*** Data for this task

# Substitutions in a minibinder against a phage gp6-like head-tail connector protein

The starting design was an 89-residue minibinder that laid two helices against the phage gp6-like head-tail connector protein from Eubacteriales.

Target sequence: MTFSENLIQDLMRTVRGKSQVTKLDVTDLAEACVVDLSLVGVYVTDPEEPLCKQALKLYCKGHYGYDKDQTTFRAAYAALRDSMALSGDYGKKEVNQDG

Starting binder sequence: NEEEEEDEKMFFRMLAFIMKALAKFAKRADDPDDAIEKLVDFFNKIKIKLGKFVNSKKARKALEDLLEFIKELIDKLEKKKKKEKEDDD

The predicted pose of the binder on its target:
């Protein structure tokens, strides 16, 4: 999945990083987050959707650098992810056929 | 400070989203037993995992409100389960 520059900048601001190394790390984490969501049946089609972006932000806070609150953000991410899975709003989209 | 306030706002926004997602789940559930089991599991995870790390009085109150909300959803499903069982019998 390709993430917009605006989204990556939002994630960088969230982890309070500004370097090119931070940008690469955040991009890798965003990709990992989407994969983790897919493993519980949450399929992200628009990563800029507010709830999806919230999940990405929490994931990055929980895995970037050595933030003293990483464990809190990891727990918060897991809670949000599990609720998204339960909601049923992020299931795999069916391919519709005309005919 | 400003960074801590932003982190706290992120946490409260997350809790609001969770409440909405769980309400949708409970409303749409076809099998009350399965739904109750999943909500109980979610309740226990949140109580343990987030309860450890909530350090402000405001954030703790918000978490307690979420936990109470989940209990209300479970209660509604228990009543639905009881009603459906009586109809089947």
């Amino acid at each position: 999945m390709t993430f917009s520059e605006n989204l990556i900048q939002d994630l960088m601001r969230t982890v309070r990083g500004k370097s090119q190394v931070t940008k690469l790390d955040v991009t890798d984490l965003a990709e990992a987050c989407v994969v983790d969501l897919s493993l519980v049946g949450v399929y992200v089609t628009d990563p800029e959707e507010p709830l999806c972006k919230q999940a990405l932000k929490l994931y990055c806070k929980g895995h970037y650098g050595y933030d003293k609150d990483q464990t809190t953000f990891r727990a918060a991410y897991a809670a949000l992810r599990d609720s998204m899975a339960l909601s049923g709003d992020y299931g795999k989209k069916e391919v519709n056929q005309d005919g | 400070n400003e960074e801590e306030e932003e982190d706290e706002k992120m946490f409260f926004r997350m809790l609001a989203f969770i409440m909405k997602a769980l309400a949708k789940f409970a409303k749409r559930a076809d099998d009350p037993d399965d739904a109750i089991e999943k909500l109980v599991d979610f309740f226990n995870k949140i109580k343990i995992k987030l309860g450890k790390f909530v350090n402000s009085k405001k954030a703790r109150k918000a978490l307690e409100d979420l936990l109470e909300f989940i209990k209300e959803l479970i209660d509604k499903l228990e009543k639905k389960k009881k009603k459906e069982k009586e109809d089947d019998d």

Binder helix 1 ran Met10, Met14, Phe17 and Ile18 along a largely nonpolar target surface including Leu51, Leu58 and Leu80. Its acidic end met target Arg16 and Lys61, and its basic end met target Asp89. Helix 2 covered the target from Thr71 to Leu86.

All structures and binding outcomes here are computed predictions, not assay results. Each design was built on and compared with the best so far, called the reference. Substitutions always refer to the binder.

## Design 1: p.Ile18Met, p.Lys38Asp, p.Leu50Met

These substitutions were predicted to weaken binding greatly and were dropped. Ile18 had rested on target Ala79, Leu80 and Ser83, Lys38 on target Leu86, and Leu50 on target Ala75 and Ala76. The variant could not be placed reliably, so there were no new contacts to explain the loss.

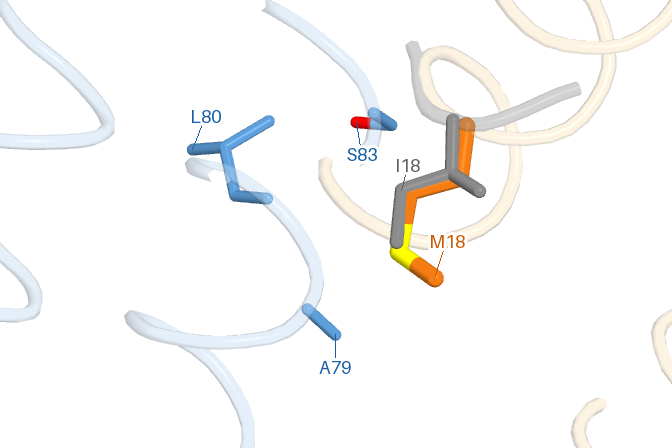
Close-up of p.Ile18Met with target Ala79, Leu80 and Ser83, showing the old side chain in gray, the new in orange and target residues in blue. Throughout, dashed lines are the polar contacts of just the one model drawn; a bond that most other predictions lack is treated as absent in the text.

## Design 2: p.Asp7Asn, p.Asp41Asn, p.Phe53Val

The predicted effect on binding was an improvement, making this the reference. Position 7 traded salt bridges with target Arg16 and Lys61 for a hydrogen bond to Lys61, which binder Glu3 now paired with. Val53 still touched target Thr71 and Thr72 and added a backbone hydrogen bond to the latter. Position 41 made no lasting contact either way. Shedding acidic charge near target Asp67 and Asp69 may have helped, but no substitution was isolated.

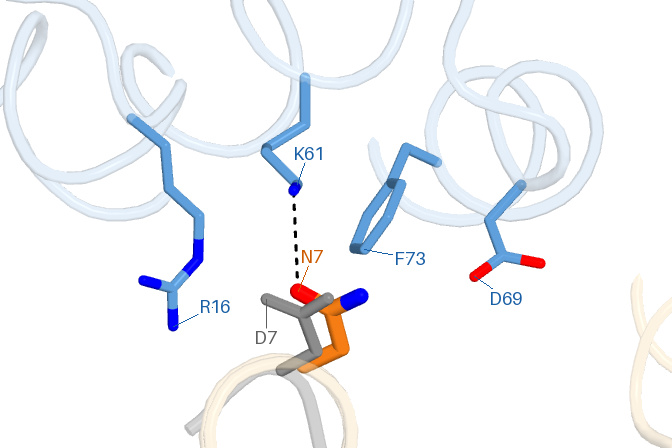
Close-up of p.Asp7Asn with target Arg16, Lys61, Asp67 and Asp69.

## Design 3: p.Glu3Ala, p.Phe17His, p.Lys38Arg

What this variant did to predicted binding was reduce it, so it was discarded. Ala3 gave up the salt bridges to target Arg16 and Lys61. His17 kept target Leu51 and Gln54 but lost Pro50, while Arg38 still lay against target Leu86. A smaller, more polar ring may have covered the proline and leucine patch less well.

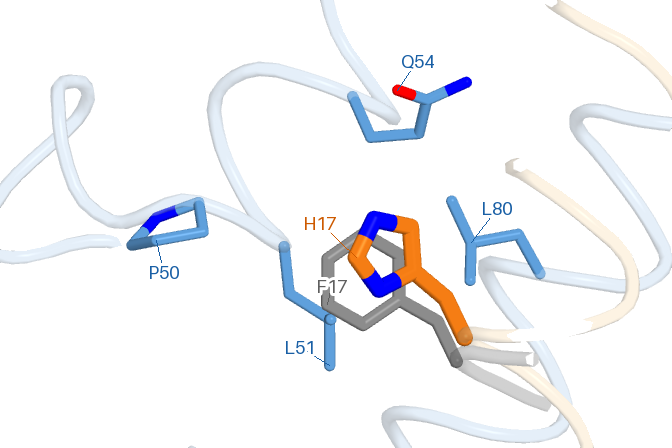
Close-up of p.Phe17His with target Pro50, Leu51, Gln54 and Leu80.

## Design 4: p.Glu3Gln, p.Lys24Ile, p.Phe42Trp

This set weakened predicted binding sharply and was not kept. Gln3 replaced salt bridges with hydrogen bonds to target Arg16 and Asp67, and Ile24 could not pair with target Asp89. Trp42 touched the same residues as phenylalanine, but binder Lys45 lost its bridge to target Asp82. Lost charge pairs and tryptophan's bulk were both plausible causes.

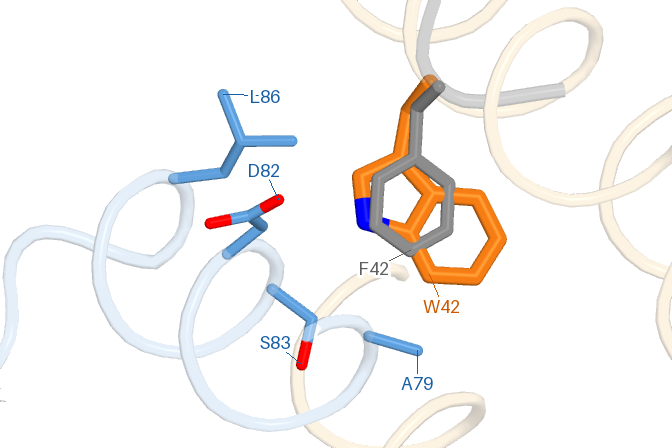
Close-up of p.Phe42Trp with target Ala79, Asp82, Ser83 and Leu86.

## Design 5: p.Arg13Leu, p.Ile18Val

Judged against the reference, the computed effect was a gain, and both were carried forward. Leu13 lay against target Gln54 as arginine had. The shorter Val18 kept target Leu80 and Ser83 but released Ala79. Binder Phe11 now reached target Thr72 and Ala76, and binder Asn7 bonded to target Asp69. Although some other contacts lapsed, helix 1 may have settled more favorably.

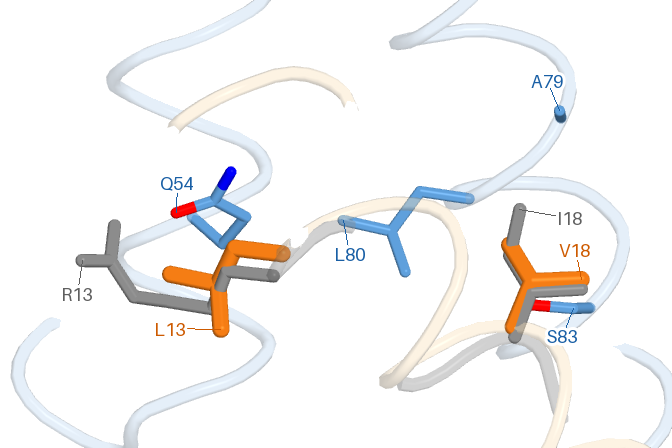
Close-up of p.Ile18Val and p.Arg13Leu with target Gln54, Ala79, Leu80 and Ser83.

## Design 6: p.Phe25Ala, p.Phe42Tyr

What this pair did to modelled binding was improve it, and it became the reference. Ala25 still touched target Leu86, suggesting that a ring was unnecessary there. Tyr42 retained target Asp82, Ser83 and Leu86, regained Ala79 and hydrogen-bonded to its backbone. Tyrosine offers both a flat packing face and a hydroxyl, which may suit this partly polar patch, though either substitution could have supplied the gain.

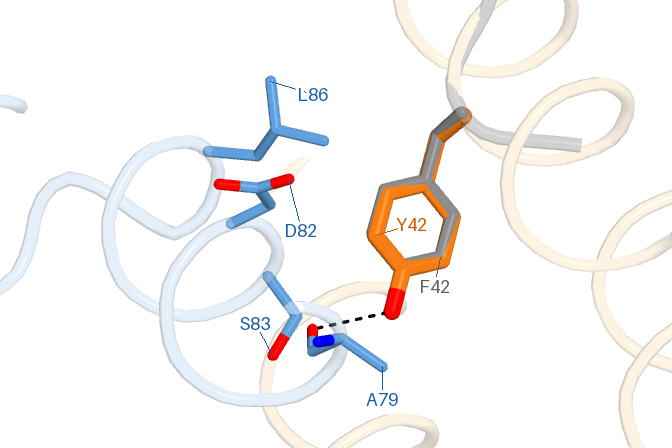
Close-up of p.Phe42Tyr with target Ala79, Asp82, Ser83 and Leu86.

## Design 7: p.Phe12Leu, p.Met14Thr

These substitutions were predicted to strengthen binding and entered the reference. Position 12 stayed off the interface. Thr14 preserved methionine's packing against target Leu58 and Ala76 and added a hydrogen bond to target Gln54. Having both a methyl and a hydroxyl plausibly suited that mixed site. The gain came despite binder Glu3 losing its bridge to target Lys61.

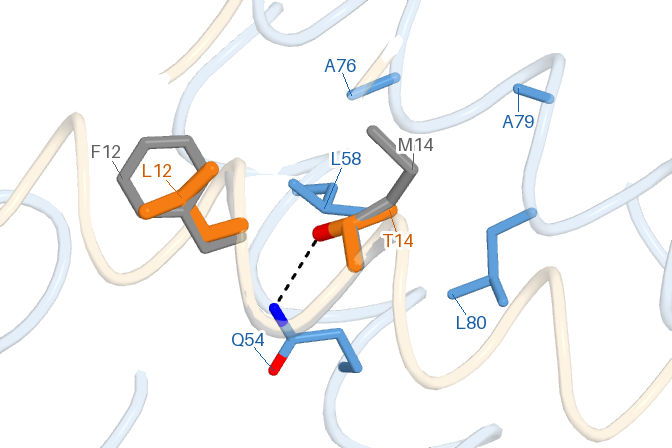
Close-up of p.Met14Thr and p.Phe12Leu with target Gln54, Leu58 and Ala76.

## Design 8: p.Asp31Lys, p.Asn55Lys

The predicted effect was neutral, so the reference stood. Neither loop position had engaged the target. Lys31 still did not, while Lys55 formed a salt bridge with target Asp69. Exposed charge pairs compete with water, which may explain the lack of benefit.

******

* _Your task_
Check each line of the data above for the word "tail", then state how many lines have it. Give the number alone.

* _Solution_
2